Normalerweise entsteht aus dem roten Blutfarbstoff Hämoglobin, der den lebenswichtigen Sauerstoff bindet, nur kurzzeitig Methämoglobin, weil es sofort zurück in Hämoglobin umgewandelt wird.
Doch dafür braucht es ein Enzym, die Diaphorase. Die den blauen Fugate-Familienmitgliedern fehlt, fand Cawein. Weshalb sie, buchstäblich, blaues Blut und damit blaue Haut haben.
Die Mutation im Diaphorase-Gen ist sehr selten. Doch der Zufall wollte es, dass Martin Fugates Frau Elizabeth ebenfalls eine defekte Genkopie hatte. Ihre zweite, intakte Genkopie reichte, um die blaue Farbe zu verhindern.
Blau mit Blau bekämpfen
Die Kinder des Paars, die zwei „blaue“ Genvarianten mitbekamen, wurden jedoch blau. Und da die Fugate-Familie isoliert lebte und nur mit ein, zwei benachbarten, verwandten Familien Erbgut ausgetauscht wurde, blieb das Blau ein steter Begleiter über die Generationen – ähnlich wie die Bluterkrankheit in der britischen Königsfamilie.
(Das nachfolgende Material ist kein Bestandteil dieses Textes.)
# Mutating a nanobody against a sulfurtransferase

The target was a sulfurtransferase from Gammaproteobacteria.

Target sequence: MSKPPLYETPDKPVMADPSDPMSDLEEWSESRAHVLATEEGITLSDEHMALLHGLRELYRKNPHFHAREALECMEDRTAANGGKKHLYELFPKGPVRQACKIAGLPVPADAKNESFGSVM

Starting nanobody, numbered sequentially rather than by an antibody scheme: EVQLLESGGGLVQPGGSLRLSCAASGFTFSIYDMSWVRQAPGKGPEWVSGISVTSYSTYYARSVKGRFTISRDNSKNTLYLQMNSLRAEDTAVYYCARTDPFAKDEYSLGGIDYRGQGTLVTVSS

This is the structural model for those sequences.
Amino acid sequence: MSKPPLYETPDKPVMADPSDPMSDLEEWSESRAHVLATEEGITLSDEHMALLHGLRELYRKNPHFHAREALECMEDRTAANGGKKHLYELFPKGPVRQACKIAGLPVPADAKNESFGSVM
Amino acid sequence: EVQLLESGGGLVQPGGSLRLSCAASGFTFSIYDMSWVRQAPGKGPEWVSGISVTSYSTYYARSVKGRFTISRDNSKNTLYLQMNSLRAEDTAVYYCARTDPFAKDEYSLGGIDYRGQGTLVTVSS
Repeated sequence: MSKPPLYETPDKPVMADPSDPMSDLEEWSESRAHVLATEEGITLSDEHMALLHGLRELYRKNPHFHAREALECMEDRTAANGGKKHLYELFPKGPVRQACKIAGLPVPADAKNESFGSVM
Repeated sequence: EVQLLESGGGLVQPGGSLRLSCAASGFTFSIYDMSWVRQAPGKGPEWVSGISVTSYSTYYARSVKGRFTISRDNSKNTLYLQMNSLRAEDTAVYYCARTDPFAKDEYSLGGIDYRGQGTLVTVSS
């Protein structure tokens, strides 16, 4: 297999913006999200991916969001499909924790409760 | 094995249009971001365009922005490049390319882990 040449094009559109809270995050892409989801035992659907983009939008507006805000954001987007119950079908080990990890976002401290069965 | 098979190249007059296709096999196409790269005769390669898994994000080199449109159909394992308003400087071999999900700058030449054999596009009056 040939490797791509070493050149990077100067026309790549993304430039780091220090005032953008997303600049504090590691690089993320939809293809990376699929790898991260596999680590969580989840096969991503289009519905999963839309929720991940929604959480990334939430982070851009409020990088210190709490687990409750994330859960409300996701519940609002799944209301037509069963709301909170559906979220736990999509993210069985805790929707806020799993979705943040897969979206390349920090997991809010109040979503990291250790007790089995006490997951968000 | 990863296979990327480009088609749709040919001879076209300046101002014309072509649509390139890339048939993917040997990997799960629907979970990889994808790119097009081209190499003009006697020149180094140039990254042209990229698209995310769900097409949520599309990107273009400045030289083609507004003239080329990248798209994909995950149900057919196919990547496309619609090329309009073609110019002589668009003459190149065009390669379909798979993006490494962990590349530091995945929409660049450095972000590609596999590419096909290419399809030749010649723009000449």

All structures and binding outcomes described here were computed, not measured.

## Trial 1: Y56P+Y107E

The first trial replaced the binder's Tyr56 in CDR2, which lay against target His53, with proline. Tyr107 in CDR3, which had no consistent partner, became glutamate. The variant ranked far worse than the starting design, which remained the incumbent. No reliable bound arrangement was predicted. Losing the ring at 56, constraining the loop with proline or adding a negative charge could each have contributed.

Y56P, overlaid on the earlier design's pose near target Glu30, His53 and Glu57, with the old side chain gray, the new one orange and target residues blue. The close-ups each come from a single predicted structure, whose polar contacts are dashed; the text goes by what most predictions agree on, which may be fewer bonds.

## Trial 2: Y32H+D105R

Heute wird man keinen blauhäutigen Menschen mehr begegnen. Zwar ist das Gen in den Fugate-Nachkommen weiter präsent. Doch Cawein fand eine Behandlung. Zwar fanden die Fugates die Idee, ihre blaue Haut ausgerechnet mit einem blauen Farbstoff, Methylen, zu behandeln, zunächst irritierend.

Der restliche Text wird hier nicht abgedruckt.